Can we include profits from associates or joint ventures in the profit test?
Only if those associates are accounted for using the equity method and the profit is attributable to the group's ordinary activities. One-off fair value gains from associates are usually excluded. Always consult your auditor to classify them correctly.
What happens if our profit just meets the threshold but the auditor issues a modified opinion (e.g., going concern uncertainty)?
HKEX will likely reject the application. A clean audit opinion is effectively a hidden requirement. Even if the numbers are fine, any qualification signals risk. I've seen companies spend months cleaning up audit issues before resubmitting.
Is there any waiver or discretion for the profit requirement?
HKEX rarely grants waivers for the profit test. However, for companies with a long track record of revenue growth and large market cap, the alternative tests offer flexibility. Waivers are only considered in exceptional circumstances (e.g., a company crucial to Hong Kong's economy).

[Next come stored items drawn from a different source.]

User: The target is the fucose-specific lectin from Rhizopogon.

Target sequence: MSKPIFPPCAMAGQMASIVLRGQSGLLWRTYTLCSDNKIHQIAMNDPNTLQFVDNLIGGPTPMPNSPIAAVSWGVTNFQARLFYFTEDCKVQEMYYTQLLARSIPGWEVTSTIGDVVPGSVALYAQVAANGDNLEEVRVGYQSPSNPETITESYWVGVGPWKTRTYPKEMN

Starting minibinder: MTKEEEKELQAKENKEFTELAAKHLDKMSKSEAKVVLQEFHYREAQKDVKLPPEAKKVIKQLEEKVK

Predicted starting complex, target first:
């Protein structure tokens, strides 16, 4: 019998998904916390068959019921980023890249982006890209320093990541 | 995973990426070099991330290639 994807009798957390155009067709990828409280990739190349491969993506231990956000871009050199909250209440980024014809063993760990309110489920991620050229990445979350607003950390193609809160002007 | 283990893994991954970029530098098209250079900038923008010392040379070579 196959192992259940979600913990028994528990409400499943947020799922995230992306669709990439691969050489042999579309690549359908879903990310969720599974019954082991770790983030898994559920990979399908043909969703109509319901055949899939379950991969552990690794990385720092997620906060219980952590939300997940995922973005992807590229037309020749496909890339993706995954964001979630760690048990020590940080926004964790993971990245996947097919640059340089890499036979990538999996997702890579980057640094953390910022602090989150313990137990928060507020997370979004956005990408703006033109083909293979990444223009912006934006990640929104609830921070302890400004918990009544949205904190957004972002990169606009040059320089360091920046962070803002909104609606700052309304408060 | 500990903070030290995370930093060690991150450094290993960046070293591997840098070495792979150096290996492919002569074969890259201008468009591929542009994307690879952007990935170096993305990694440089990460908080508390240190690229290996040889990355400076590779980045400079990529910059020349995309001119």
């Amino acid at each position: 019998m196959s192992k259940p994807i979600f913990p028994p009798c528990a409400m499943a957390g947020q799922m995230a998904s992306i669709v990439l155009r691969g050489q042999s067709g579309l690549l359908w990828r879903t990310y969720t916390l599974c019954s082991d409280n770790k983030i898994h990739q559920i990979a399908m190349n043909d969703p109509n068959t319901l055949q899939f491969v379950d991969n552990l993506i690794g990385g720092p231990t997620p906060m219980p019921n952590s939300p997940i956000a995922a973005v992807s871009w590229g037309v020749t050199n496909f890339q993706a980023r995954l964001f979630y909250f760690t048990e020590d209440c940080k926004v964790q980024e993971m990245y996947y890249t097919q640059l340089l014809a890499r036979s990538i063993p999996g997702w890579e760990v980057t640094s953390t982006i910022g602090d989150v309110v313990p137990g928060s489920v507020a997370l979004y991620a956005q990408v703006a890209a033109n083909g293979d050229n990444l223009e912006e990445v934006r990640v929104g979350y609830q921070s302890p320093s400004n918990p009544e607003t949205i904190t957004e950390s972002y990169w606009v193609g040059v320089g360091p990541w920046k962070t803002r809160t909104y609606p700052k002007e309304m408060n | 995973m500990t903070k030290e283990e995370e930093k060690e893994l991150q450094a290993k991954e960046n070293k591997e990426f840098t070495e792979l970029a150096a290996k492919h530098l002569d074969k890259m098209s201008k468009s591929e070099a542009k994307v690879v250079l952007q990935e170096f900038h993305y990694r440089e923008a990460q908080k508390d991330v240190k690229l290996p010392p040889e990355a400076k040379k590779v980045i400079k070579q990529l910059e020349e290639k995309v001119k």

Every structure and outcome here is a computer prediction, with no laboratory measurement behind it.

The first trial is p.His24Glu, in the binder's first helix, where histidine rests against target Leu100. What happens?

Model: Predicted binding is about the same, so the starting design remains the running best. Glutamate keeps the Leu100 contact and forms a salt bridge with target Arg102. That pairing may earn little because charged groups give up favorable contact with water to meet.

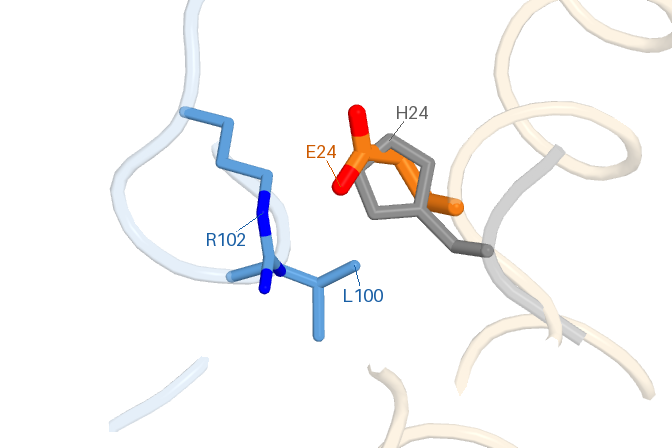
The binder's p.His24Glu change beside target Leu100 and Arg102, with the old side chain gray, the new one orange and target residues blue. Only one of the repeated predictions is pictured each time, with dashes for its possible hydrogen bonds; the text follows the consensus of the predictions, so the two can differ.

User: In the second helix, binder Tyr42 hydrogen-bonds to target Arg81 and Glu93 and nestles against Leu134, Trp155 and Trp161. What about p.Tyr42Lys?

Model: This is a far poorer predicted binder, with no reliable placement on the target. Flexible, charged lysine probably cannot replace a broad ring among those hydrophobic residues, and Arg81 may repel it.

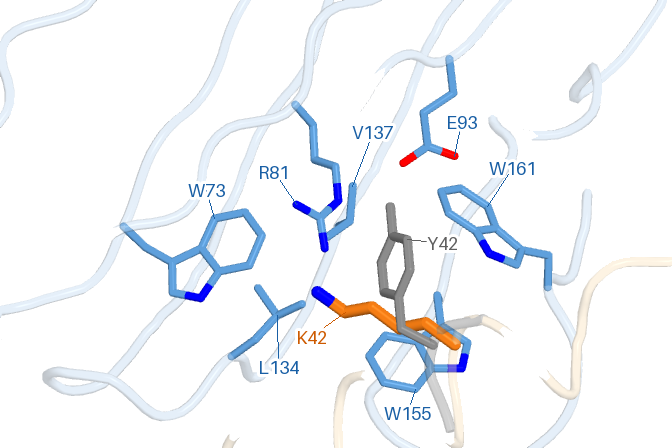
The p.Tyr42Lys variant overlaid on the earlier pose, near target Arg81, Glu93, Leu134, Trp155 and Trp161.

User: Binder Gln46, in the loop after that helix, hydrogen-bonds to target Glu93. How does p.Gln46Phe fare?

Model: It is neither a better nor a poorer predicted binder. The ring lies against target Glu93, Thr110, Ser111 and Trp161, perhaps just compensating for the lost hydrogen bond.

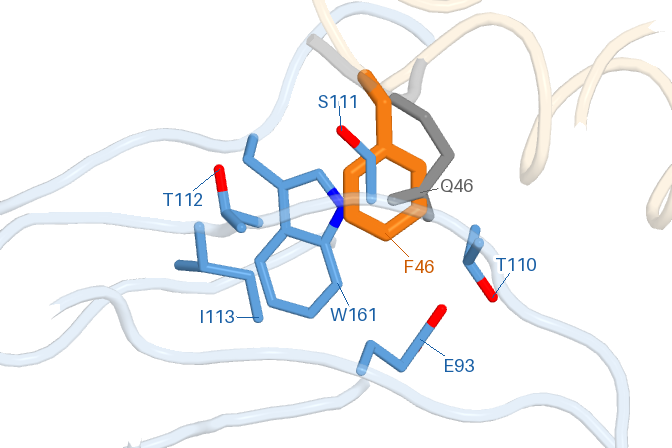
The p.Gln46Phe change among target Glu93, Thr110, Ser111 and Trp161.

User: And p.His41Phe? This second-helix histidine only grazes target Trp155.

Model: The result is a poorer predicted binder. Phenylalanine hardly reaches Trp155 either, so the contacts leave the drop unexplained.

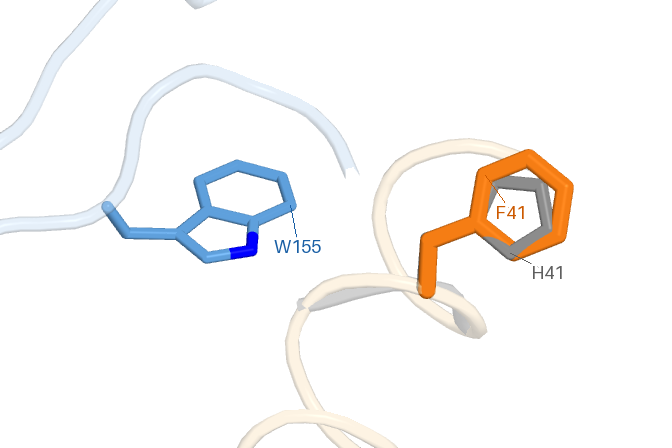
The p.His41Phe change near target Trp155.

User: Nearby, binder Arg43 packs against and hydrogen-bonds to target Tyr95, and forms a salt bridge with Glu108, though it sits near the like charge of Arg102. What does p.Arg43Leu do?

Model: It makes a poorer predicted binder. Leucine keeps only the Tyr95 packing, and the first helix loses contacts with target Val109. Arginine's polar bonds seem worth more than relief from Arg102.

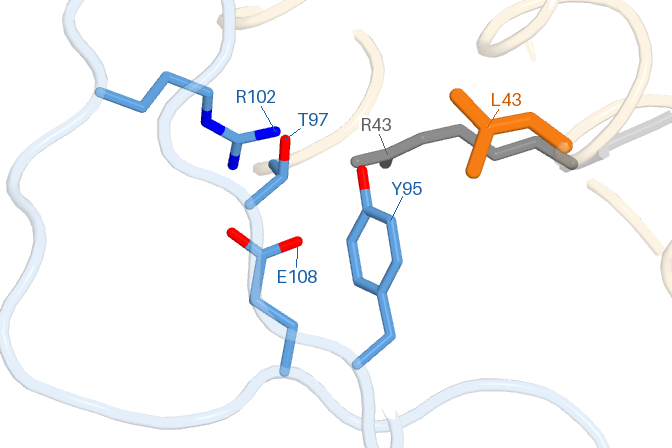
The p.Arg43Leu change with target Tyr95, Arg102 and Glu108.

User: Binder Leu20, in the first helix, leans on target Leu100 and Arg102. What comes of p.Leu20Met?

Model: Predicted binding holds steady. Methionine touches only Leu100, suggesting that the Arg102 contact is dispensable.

Don't rely on that.
Does the profit requirement change if we list via a SPAC or by introduction?
SPAC mergers (de-SPAC) follow the same profit requirements as normal IPOs. Listing by introduction (no fundraising) still requires meeting the financial tests, including profit. So the threshold applies regardless of the listing method.

This article is based on personal advisory experience and public HKEX rulebooks. Fact-checked for accuracy.